Provided information —
+--

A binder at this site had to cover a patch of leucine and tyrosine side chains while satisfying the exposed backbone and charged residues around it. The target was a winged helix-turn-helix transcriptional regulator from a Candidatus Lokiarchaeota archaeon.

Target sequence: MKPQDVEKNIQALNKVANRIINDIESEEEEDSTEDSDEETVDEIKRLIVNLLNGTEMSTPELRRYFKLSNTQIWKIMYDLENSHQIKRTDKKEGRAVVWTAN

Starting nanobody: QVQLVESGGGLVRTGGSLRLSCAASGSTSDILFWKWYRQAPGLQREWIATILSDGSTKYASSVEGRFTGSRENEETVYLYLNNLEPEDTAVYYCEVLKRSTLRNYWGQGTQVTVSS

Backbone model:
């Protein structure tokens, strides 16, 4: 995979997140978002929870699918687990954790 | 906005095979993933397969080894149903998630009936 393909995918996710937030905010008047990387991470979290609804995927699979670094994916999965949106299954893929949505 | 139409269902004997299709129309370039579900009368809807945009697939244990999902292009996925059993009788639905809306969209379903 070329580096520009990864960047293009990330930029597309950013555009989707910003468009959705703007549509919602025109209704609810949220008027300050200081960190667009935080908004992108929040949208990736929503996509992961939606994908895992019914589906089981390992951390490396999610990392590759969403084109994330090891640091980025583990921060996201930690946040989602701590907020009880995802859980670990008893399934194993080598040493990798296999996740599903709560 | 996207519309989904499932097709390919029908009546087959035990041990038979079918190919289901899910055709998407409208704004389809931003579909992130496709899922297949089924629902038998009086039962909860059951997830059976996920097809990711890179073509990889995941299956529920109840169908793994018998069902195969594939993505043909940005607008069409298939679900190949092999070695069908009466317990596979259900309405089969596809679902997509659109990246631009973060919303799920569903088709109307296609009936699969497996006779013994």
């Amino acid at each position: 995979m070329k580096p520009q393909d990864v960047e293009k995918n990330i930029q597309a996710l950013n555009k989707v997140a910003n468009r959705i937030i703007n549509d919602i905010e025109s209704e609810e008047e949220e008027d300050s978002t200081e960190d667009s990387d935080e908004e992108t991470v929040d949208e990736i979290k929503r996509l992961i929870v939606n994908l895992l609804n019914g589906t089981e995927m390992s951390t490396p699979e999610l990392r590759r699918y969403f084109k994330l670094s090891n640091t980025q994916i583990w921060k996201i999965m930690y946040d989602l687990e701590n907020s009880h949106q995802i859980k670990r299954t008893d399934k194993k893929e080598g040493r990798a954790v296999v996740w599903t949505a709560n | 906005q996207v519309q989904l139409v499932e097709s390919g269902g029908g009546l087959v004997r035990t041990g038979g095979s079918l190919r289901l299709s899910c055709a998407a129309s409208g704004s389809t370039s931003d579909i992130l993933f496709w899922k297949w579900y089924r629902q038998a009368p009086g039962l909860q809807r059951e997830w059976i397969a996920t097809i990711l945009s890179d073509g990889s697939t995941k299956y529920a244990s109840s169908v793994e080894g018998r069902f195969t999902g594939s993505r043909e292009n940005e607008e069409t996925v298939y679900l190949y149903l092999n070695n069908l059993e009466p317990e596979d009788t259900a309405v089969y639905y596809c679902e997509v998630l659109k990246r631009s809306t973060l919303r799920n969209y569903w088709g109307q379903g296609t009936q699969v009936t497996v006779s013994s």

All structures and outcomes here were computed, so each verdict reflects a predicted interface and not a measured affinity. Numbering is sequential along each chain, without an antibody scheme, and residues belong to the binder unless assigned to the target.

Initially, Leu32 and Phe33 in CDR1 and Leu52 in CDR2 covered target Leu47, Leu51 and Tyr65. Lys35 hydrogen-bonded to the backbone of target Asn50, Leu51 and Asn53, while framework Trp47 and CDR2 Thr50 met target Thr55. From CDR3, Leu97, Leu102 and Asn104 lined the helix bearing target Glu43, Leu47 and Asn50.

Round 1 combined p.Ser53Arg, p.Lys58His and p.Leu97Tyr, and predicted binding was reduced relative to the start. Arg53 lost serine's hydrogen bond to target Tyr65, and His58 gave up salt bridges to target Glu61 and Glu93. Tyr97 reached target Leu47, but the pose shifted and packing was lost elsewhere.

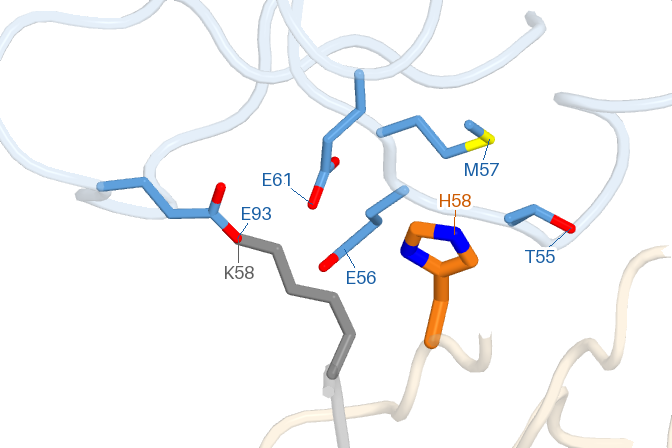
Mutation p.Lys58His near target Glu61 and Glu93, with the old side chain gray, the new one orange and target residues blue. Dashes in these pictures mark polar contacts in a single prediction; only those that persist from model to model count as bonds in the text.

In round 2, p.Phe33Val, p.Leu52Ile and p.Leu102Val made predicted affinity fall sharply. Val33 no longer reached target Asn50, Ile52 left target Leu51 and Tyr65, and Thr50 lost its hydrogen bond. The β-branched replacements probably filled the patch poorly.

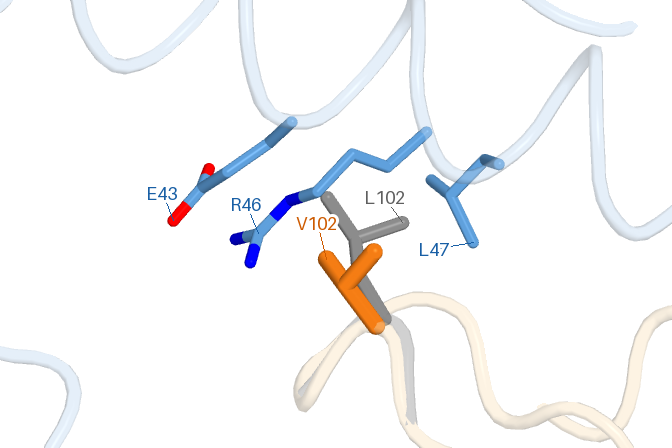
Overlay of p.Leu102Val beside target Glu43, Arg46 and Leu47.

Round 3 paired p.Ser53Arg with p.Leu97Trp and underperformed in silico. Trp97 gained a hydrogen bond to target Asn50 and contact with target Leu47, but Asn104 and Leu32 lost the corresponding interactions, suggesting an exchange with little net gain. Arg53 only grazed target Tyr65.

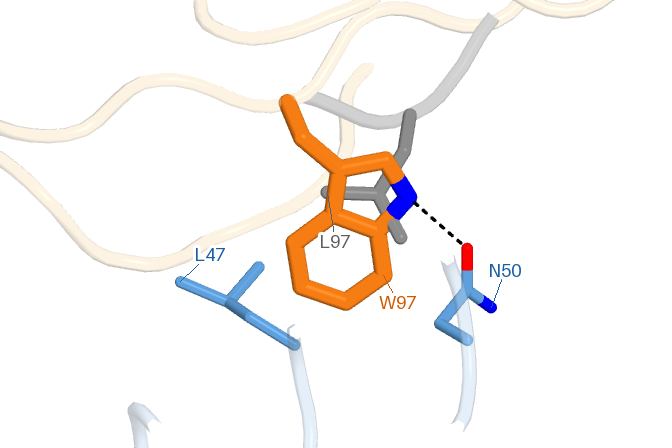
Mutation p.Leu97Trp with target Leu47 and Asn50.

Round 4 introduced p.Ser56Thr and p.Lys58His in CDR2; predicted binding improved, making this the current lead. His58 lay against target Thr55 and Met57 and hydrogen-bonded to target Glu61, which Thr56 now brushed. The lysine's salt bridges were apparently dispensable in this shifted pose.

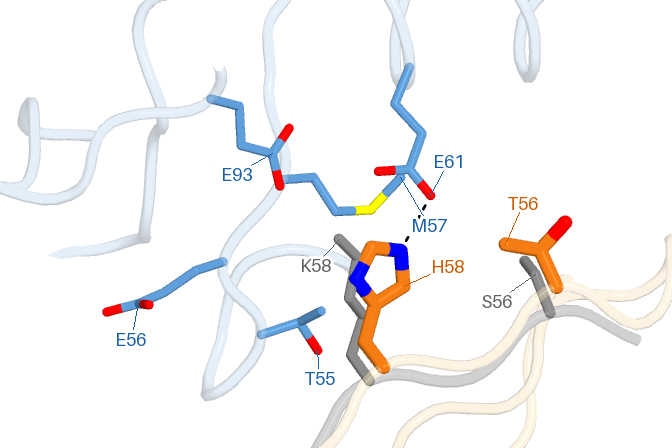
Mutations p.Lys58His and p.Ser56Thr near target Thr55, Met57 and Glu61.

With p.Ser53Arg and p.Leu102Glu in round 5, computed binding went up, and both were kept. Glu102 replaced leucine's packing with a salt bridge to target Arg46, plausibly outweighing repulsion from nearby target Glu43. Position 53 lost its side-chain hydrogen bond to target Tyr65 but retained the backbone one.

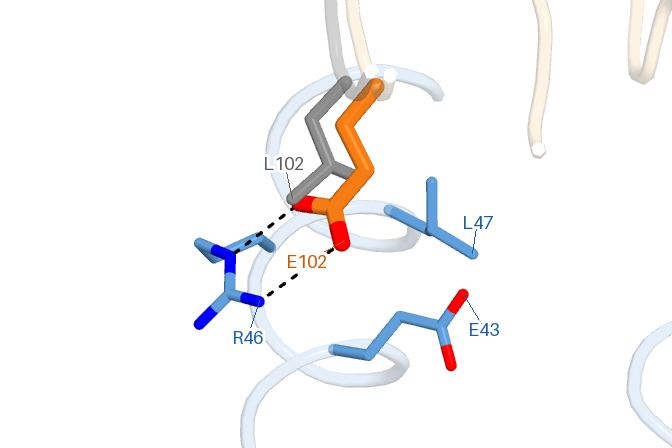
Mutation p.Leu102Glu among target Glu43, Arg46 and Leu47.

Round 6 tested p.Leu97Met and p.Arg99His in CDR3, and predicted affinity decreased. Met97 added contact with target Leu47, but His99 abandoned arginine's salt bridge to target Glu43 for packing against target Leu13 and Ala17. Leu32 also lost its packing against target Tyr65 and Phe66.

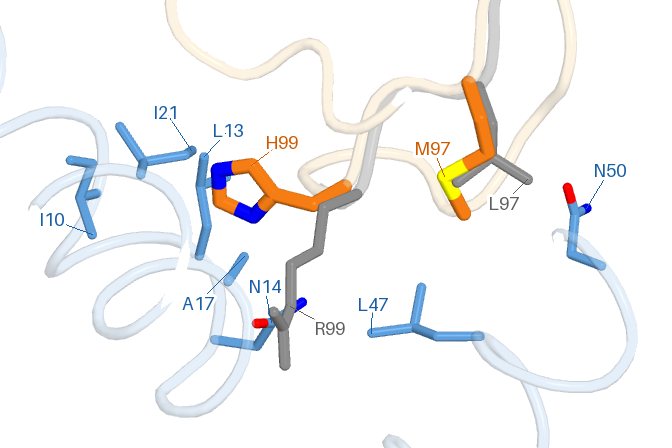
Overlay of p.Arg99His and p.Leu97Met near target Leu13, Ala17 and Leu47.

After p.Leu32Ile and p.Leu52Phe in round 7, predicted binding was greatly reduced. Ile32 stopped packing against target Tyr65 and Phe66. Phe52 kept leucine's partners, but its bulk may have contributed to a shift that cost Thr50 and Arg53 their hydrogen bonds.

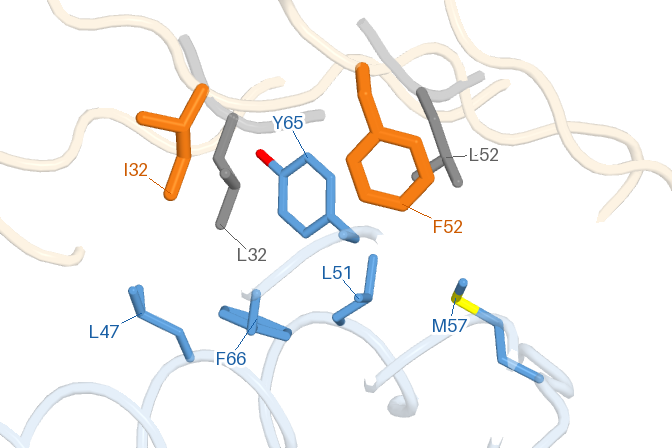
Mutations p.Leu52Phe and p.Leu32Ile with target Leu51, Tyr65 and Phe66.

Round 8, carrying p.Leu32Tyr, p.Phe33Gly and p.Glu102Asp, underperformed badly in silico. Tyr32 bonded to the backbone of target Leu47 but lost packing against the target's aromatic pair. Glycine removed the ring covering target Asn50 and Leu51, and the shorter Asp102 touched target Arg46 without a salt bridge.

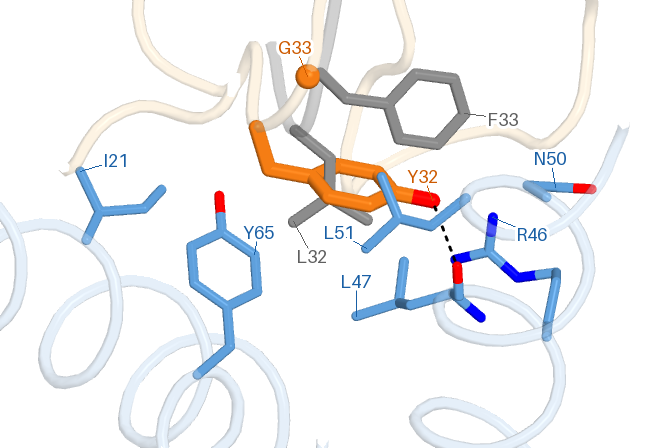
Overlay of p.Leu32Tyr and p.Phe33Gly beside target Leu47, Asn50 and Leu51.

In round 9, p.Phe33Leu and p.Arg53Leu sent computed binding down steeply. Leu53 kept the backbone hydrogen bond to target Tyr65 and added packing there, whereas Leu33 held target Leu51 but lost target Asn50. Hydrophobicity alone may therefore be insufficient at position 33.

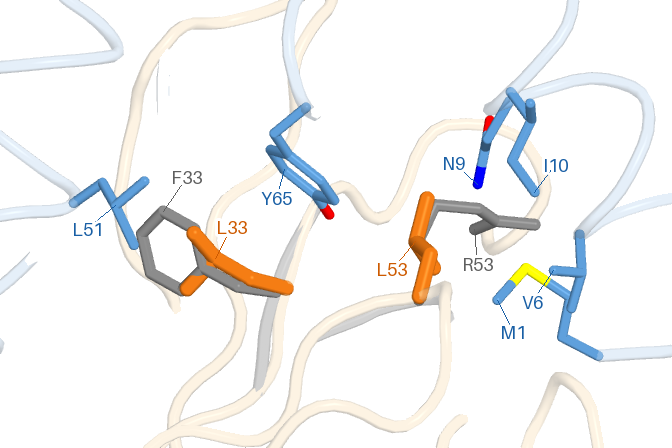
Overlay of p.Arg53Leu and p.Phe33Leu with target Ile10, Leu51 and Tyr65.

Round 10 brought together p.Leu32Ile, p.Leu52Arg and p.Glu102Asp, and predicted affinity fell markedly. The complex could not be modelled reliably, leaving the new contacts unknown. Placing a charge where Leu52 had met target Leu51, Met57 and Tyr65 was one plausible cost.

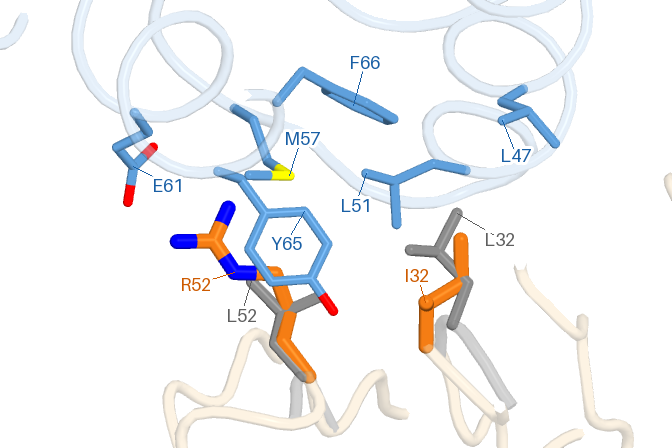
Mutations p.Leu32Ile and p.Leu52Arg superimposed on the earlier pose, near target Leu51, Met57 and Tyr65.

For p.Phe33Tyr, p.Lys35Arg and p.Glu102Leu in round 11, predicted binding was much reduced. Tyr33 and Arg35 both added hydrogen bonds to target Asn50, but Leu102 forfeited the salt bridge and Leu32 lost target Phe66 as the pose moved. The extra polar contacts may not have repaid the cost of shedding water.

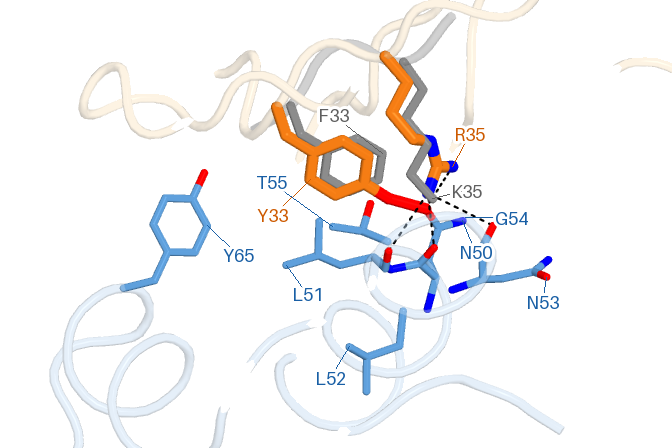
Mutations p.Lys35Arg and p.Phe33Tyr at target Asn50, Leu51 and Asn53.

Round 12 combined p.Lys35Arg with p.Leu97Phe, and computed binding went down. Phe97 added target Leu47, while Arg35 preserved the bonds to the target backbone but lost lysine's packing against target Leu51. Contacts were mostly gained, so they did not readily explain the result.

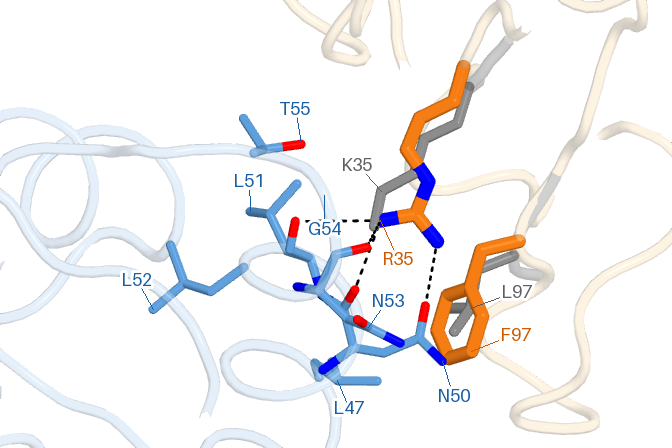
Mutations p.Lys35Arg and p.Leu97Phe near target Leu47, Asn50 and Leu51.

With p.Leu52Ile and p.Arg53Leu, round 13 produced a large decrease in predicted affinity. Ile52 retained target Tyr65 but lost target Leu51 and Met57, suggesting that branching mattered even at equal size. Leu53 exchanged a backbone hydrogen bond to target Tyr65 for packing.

+--

What is required — Every line that contains the string "beside" should be copied from the records.

Response box —
Overlay of p.Leu102Val beside target Glu43, Arg46 and Leu47.
Overlay of p.Leu32Tyr and p.Phe33Gly beside target Leu47, Asn50 and Leu51.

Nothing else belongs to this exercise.